The remaining important question for discussion is a claim of $4,000 damages for delay in commencing the work at Lake City.. The contract provided the work should be commenced June 15, 1892. It was not commenced until September or October. The cause of this delay is explained by Mr. Chittenden as caused by litigation between the party from whom they bought the timber and one who claimed adverse title to it. This litigation resulted in the person from whom they bought the timber being enjoined from selling it. He said the matter at the time was explained to Mr. Foster, who said he was entirely satisfied, and to go ahead with the manufacture. An examination of the record convinces us the defendants were satisfied with the explanation, and excused the *399delay. There were upwards of 13,000,000 feet of lumber manufactured by reason of this contract.

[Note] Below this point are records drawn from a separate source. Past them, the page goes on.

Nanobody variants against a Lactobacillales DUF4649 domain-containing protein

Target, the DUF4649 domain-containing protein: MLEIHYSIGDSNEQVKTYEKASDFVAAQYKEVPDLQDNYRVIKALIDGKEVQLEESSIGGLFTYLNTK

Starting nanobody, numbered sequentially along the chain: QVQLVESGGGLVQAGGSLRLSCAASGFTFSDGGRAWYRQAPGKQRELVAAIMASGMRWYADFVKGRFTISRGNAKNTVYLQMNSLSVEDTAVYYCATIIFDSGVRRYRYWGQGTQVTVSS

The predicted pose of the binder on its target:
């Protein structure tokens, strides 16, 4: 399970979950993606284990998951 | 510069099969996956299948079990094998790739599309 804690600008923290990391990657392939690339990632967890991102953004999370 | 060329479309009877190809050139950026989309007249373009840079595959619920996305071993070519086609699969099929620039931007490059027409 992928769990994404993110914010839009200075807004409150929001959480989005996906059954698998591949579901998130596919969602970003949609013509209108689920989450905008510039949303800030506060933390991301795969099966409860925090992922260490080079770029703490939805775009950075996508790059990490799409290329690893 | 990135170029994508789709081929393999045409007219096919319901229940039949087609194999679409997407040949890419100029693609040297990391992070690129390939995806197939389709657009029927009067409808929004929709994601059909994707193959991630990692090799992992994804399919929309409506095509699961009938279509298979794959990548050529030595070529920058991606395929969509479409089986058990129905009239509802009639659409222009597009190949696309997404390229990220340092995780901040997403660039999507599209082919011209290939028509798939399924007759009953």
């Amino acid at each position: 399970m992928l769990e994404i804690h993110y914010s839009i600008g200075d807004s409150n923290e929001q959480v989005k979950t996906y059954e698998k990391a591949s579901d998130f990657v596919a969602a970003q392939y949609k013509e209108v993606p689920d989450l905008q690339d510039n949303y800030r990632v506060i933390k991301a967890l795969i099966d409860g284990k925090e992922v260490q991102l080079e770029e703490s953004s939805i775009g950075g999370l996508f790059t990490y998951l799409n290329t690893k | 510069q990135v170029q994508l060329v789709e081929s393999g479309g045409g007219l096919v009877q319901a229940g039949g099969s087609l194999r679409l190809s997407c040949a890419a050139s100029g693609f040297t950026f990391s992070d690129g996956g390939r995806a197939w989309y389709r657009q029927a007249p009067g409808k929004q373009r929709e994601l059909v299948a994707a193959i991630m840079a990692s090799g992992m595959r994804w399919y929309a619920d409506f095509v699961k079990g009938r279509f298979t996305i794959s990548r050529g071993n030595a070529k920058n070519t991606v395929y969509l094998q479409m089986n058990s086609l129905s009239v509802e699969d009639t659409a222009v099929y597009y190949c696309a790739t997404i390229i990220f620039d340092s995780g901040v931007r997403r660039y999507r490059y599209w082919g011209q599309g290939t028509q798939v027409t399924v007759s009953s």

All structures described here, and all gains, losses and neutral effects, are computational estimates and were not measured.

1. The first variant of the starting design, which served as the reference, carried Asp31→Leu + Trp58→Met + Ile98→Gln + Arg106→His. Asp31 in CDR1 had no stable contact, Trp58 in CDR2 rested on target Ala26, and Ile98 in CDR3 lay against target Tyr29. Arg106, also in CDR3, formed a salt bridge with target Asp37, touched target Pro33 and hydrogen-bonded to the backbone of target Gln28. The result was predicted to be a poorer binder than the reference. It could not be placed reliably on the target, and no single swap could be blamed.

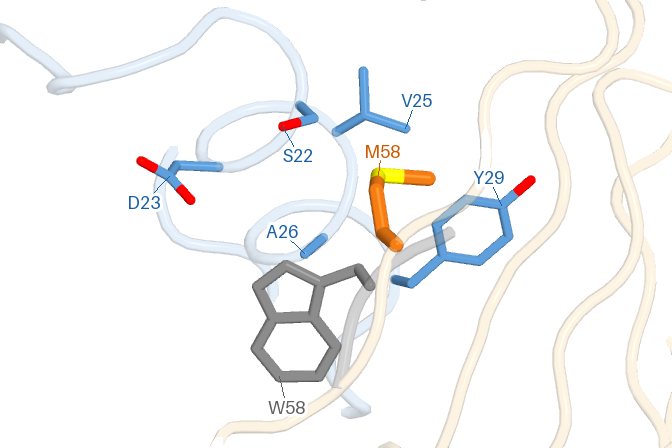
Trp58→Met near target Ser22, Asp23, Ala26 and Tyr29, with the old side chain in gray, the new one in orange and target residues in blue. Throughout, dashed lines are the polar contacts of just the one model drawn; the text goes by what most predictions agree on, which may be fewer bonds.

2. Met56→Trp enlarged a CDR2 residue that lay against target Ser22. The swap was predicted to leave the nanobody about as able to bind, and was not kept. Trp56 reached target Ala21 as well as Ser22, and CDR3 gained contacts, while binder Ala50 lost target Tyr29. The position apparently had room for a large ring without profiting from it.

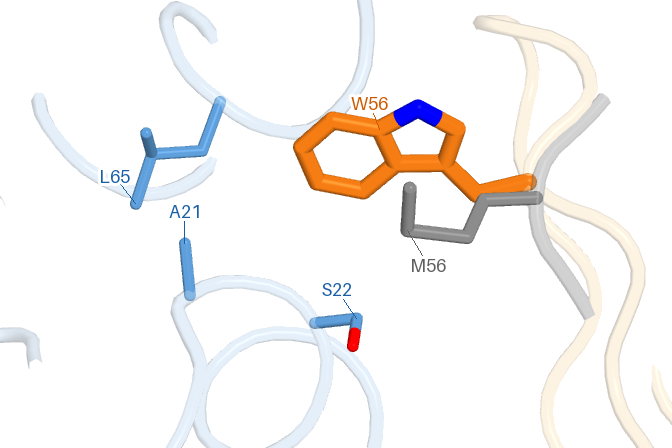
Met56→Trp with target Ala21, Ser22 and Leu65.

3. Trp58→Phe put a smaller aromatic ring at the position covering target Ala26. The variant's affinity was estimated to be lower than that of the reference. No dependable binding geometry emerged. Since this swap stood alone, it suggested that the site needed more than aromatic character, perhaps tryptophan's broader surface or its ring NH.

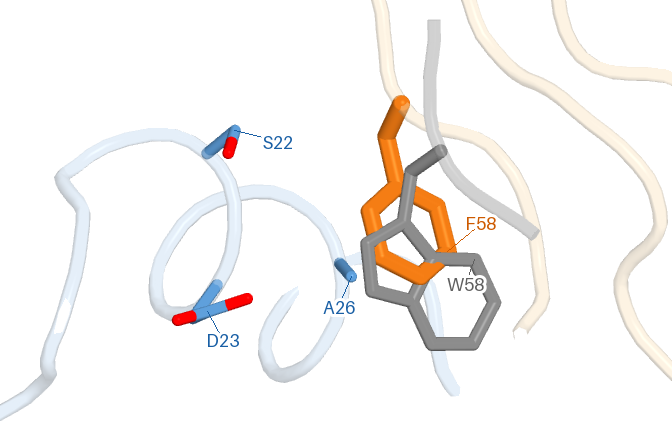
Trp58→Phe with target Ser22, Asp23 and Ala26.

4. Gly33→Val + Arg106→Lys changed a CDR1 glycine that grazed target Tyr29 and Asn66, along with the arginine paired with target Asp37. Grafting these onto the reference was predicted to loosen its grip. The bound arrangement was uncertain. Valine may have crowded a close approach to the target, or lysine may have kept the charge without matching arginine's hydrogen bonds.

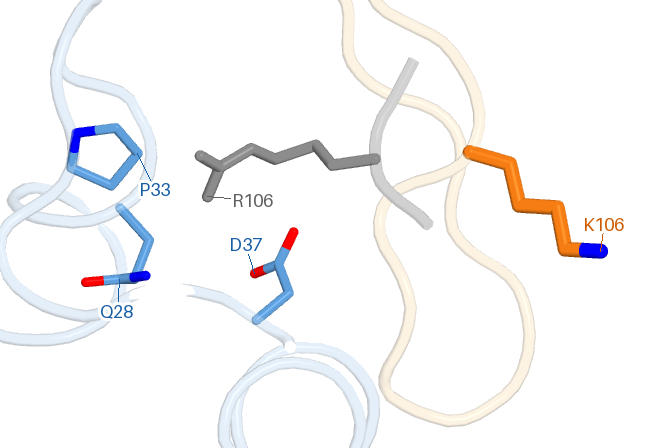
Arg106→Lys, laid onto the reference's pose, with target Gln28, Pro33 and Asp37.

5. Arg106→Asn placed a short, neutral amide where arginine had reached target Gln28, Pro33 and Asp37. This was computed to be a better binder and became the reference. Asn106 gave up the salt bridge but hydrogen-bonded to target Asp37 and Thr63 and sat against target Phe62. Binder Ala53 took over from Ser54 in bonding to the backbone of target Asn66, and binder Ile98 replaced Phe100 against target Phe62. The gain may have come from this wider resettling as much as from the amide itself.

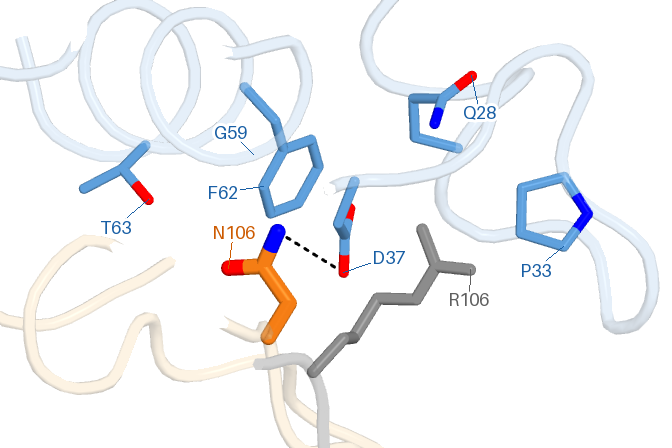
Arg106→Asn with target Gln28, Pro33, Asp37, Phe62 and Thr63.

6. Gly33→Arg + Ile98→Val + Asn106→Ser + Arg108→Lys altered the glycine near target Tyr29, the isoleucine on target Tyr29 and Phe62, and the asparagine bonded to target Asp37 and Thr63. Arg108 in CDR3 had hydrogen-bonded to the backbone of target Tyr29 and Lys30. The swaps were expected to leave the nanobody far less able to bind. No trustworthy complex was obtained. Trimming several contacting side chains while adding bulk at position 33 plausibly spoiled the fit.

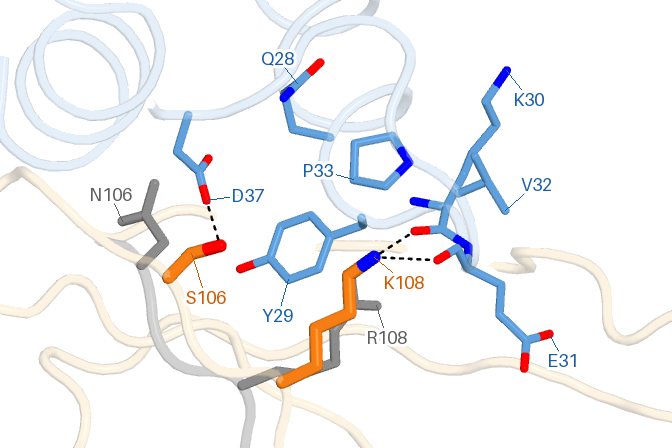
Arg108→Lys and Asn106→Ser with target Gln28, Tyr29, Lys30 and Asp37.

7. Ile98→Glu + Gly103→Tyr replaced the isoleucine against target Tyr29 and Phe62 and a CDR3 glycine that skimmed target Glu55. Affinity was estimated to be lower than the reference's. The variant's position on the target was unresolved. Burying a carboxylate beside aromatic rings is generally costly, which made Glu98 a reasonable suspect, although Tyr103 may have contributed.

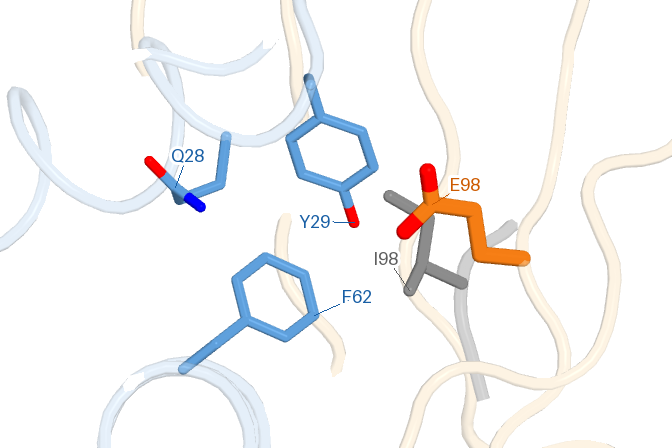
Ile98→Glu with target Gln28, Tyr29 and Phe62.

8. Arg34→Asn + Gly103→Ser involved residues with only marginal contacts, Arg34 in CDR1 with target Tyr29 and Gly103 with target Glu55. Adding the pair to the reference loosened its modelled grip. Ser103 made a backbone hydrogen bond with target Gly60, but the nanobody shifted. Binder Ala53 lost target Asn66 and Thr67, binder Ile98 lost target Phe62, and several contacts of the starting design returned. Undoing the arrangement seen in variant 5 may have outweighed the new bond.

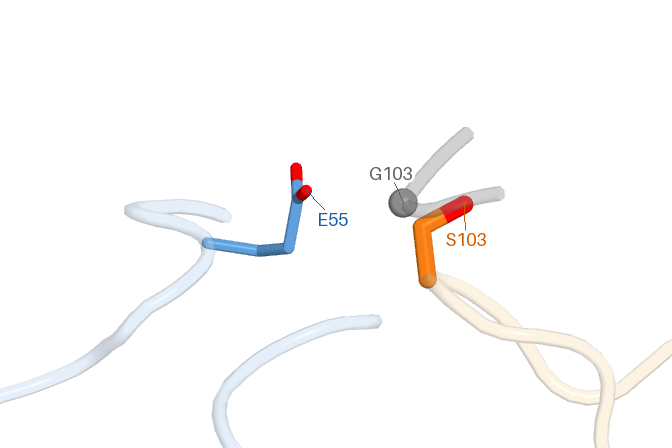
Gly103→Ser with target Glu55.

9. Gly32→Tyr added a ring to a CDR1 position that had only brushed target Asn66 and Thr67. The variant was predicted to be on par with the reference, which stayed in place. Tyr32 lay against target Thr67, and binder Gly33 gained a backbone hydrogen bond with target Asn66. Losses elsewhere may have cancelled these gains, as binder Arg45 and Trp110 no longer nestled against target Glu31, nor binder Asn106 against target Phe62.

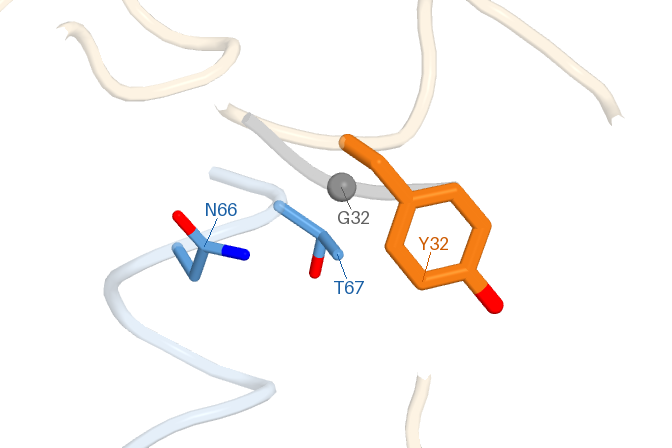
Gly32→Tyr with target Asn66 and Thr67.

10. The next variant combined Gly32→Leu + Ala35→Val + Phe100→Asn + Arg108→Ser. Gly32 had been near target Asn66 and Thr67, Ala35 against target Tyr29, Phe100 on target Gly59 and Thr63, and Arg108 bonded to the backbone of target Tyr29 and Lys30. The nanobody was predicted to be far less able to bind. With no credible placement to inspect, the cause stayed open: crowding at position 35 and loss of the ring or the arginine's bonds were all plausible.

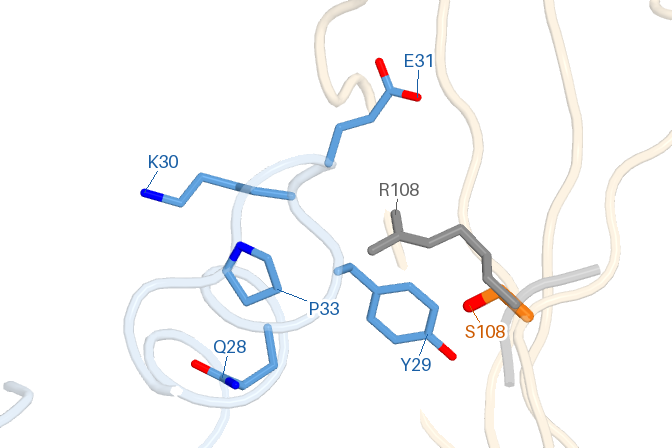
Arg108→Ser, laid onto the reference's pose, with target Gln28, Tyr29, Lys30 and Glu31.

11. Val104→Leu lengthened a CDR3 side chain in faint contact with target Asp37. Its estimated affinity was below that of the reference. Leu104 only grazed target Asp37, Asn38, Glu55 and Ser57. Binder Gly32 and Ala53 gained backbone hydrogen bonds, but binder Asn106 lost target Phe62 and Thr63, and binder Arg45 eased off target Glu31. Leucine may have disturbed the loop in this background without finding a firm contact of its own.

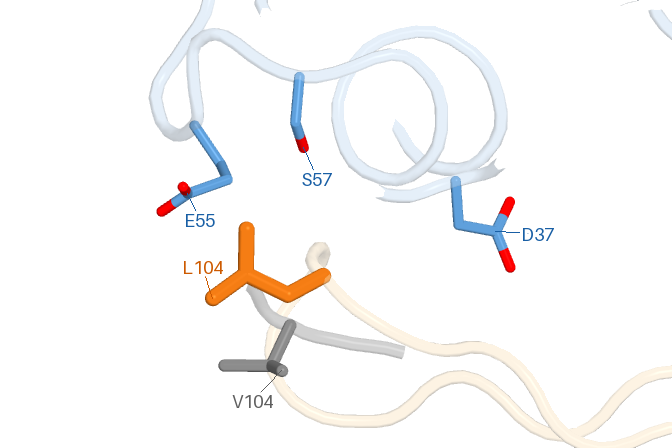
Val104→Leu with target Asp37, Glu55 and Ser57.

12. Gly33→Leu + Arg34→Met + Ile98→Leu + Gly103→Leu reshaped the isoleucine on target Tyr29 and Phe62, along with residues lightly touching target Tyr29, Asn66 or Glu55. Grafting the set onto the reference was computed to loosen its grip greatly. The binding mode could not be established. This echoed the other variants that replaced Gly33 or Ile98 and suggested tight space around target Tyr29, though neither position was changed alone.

A great many statements of account were made by the defendants, and a great mass of correspondence resulted in relation to it. No claim was made, in these statements or in this correspondence, of any intention to claim any damages because of the delay in commencing the work. These statements are 21 in number, running over a. period of néarly two years. No item for damages was charged against Chittenden & Herrick upon the books of defendants. The contract of April, 1893, was made after this delay occurred. There is nothing to indicate any claim of damages until they filed their answer in this case. They accepted the lumber manufactured under this contract, making no claim on account of delay. By accepting and retaining the lumber under such circumstances, they have waived the.terms of the contract as to time. See Crane v. Wilson, 105 Mich. 554.

The claims for damages on account of misgrading the . lumber and lath, and for wrongful piling of lumber, have been considered, but we do not deem it necessary to discuss them. We do not think the court erred in his disposition of the case.

The decree is affirmed, with costs.

Grant, C. J., Montgomery and Hooker, JJ., concurred. Long, J., did not sit.